§ **Task directions**
Starting with the first line below, reproduce each line exactly until you have included the one bearing "structure tokens, strides".

§ **Recorded information**

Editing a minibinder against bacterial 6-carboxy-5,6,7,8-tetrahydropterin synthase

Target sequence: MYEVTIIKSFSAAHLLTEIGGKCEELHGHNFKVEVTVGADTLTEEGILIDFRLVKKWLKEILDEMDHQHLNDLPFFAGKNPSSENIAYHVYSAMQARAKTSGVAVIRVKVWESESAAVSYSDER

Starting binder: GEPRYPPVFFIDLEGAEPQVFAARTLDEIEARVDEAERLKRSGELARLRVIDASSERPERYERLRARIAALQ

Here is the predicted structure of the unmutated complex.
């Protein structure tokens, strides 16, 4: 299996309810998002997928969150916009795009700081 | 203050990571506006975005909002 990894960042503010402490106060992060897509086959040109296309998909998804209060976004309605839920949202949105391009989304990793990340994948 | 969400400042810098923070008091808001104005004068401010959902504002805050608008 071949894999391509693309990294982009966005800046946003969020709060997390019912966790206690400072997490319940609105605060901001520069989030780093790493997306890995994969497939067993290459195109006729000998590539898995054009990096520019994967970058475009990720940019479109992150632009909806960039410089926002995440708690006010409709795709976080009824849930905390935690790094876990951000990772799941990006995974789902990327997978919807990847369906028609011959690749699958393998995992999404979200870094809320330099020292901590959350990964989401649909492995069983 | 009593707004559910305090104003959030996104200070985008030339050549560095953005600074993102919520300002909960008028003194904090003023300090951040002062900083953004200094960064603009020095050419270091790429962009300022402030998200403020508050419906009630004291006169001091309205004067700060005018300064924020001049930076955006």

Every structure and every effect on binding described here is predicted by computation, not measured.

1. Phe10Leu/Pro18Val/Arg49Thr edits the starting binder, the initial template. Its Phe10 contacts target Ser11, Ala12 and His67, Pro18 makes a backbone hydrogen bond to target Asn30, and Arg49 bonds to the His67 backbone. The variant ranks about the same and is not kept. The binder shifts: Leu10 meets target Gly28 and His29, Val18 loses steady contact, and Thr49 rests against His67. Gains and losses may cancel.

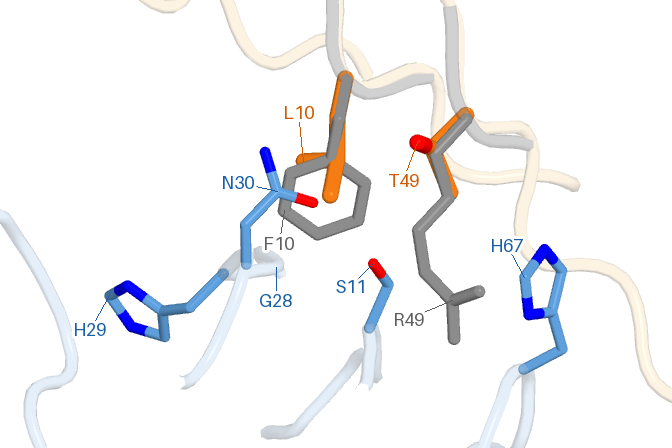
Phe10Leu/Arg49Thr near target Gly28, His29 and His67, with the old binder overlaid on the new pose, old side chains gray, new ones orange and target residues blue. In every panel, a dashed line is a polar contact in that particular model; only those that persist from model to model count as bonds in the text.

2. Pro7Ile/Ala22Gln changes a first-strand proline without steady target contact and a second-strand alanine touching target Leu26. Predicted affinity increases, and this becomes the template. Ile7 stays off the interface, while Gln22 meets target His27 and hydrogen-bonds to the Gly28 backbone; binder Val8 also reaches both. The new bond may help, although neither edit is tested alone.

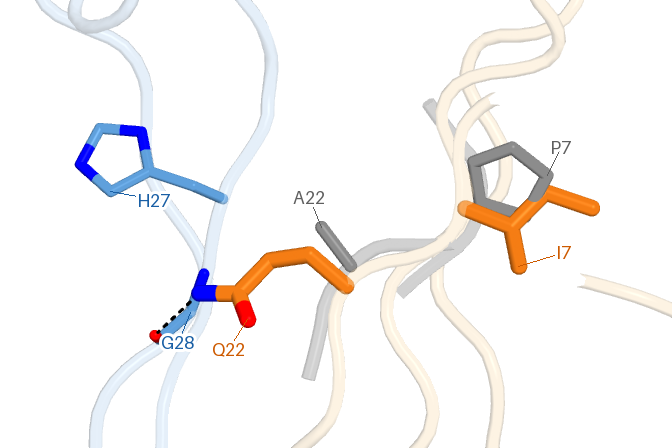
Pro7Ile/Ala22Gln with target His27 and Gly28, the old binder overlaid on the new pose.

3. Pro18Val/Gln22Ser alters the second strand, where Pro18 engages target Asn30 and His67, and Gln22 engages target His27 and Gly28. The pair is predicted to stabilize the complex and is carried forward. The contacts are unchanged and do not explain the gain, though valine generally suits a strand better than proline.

§ **Final answer**
Editing a minibinder against bacterial 6-carboxy-5,6,7,8-tetrahydropterin synthase

Target sequence: MYEVTIIKSFSAAHLLTEIGGKCEELHGHNFKVEVTVGADTLTEEGILIDFRLVKKWLKEILDEMDHQHLNDLPFFAGKNPSSENIAYHVYSAMQARAKTSGVAVIRVKVWESESAAVSYSDER

Starting binder: GEPRYPPVFFIDLEGAEPQVFAARTLDEIEARVDEAERLKRSGELARLRVIDASSERPERYERLRARIAALQ

Here is the predicted structure of the unmutated complex.
């Protein structure tokens, strides 16, 4: 299996309810998002997928969150916009795009700081 | 203050990571506006975005909002 990894960042503010402490106060992060897509086959040109296309998909998804209060976004309605839920949202949105391009989304990793990340994948 | 969400400042810098923070008091808001104005004068401010959902504002805050608008 071949894999391509693309990294982009966005800046946003969020709060997390019912966790206690400072997490319940609105605060901001520069989030780093790493997306890995994969497939067993290459195109006729000998590539898995054009990096520019994967970058475009990720940019479109992150632009909806960039410089926002995440708690006010409709795709976080009824849930905390935690790094876990951000990772799941990006995974789902990327997978919807990847369906028609011959690749699958393998995992999404979200870094809320330099020292901590959350990964989401649909492995069983 | 009593707004559910305090104003959030996104200070985008030339050549560095953005600074993102919520300002909960008028003194904090003023300090951040002062900083953004200094960064603009020095050419270091790429962009300022402030998200403020508050419906009630004291006169001091309205004067700060005018300064924020001049930076955006």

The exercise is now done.